In July the Supreme Court ruled, in Re T, that the High Court’s inherent jurisdiction could be used to authorise the deprivation of a liberty of a child in an unregistered children’s home, where accommodation was being provided with care. This was despite it being illegal for providers not to register such a setting.
Best interests test
The Supreme Court found that such authorisation was permissible under “imperative conditions of necessity”.
Drawing on the Supreme Court ruling, Mr Justice MacDonald concluded that the best interests test to determine whether the High Court’s inherent jurisdiction could be used to authorise a deprivation of liberty in a now-banned placement would need to be informed by whether conditions of “imperative necessity” obtained. Though each case would turn on its own facts, in the absence of these conditions, it would be difficult for the High Court to authorise such a deprivation of liberty, he said.

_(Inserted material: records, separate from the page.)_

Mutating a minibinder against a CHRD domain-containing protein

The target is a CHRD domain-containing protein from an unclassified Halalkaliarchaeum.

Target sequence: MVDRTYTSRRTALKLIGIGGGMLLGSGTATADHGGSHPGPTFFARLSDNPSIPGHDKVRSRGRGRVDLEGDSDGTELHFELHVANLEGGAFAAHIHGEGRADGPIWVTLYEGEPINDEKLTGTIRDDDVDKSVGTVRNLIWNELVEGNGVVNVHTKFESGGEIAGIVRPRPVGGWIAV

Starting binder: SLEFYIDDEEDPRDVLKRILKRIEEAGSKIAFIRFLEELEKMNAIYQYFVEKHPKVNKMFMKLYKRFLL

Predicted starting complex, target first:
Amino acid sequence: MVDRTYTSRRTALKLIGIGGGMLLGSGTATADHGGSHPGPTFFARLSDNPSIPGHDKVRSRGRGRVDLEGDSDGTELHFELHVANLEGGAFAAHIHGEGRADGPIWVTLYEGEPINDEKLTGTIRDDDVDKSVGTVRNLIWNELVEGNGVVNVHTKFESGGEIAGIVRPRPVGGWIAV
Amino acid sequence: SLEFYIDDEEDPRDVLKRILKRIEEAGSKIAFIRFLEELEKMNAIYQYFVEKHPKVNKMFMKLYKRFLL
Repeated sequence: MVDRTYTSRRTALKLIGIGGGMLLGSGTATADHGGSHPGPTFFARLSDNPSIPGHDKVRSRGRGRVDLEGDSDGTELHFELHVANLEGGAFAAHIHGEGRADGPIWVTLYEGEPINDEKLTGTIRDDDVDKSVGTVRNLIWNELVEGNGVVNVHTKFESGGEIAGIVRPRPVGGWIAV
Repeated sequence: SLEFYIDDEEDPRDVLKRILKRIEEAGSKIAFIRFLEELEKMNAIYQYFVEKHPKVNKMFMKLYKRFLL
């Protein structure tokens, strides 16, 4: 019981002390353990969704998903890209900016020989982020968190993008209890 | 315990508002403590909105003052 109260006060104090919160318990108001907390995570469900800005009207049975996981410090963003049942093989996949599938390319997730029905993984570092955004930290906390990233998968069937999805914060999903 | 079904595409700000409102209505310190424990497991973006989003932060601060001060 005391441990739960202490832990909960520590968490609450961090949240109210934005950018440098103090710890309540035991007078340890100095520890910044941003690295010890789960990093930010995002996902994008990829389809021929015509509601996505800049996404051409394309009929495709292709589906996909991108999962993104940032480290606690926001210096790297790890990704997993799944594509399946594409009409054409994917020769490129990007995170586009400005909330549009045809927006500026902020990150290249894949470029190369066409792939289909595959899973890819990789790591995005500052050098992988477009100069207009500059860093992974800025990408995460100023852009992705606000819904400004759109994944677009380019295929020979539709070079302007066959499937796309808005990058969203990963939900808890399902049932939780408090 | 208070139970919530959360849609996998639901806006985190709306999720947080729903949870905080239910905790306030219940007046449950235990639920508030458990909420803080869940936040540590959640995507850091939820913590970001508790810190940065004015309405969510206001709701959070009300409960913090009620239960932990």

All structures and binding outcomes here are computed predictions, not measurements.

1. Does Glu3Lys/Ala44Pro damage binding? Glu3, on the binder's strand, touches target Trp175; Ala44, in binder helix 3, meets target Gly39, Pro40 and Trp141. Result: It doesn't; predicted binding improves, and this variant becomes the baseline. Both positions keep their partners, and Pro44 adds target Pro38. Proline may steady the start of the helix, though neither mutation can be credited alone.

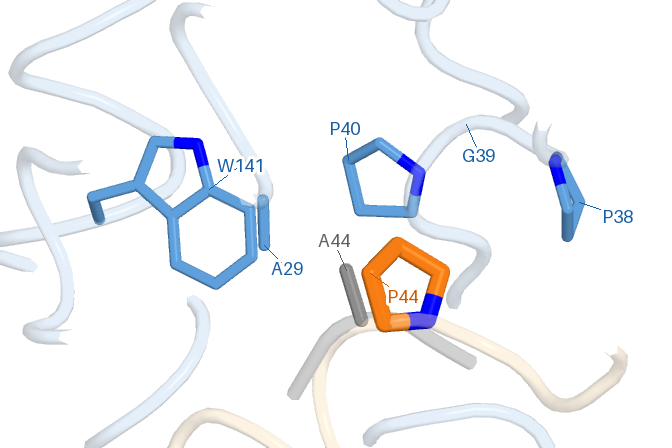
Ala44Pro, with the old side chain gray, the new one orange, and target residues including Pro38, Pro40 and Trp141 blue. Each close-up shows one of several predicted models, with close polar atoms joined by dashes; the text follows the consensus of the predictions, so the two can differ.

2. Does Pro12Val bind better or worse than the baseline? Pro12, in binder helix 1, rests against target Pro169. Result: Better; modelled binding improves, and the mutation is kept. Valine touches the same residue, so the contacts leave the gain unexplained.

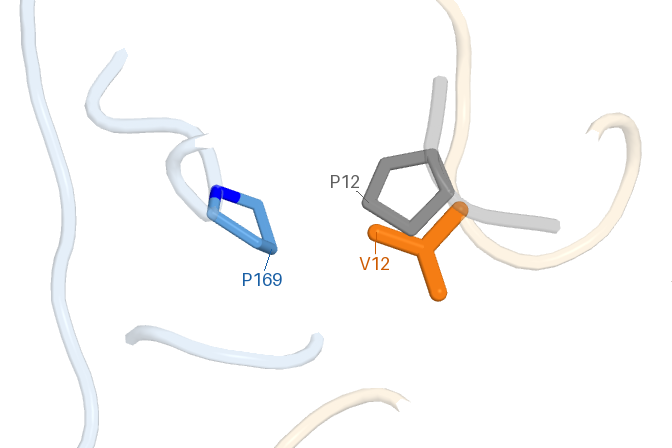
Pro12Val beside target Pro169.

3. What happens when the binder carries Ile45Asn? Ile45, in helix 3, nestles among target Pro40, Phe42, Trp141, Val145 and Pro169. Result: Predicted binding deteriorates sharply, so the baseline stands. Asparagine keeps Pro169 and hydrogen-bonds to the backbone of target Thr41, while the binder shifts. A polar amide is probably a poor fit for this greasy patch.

In making such placements, the judge said local authorities should follow guidance issued in 2019 – and updated in 2020 – by the president of the family division of the High Court, Sir Andrew McFarlane.
Ofsted and the secretary of state for education, who had intervened in the case, had argued that such an order could only be authorised if there was no lawful placement available. However, Mr Justice MacDonald said it was not appropriate to define what was meant by conditions of imperative necessity, and said there were circumstances in which an order could be granted where there was such a lawful placement available.
In his conclusion, he said the inherent jurisdiction existed to ensure that laws passed by “however commendable their aims, do not inadvertently operate so as to do harm to children”.
Local authorities ‘have no choice’
He also reiterated the concerns expressed by many judges, over several years, about the lack of resources in the care system that resulted in judgments like this having to be made. Mr Justice MacDonald cited evidence that, as of last week, 54 children were waiting a welfare bed in a secure children’s home but there were no such beds available.
“I can observe that, in the experience of this court, the prohibition on placing children under the age of 16 in unregulated accommodation contained in the amended statutory regime is not coming into force on 9 September 2021 in the context of local authorities choosing to utilise such placements for vulnerable children in great need.
“Rather, it is coming into force in the context of local authorities having no choice but to employ such unregulated provision due to the well-recognised acute lack of appropriate provision.”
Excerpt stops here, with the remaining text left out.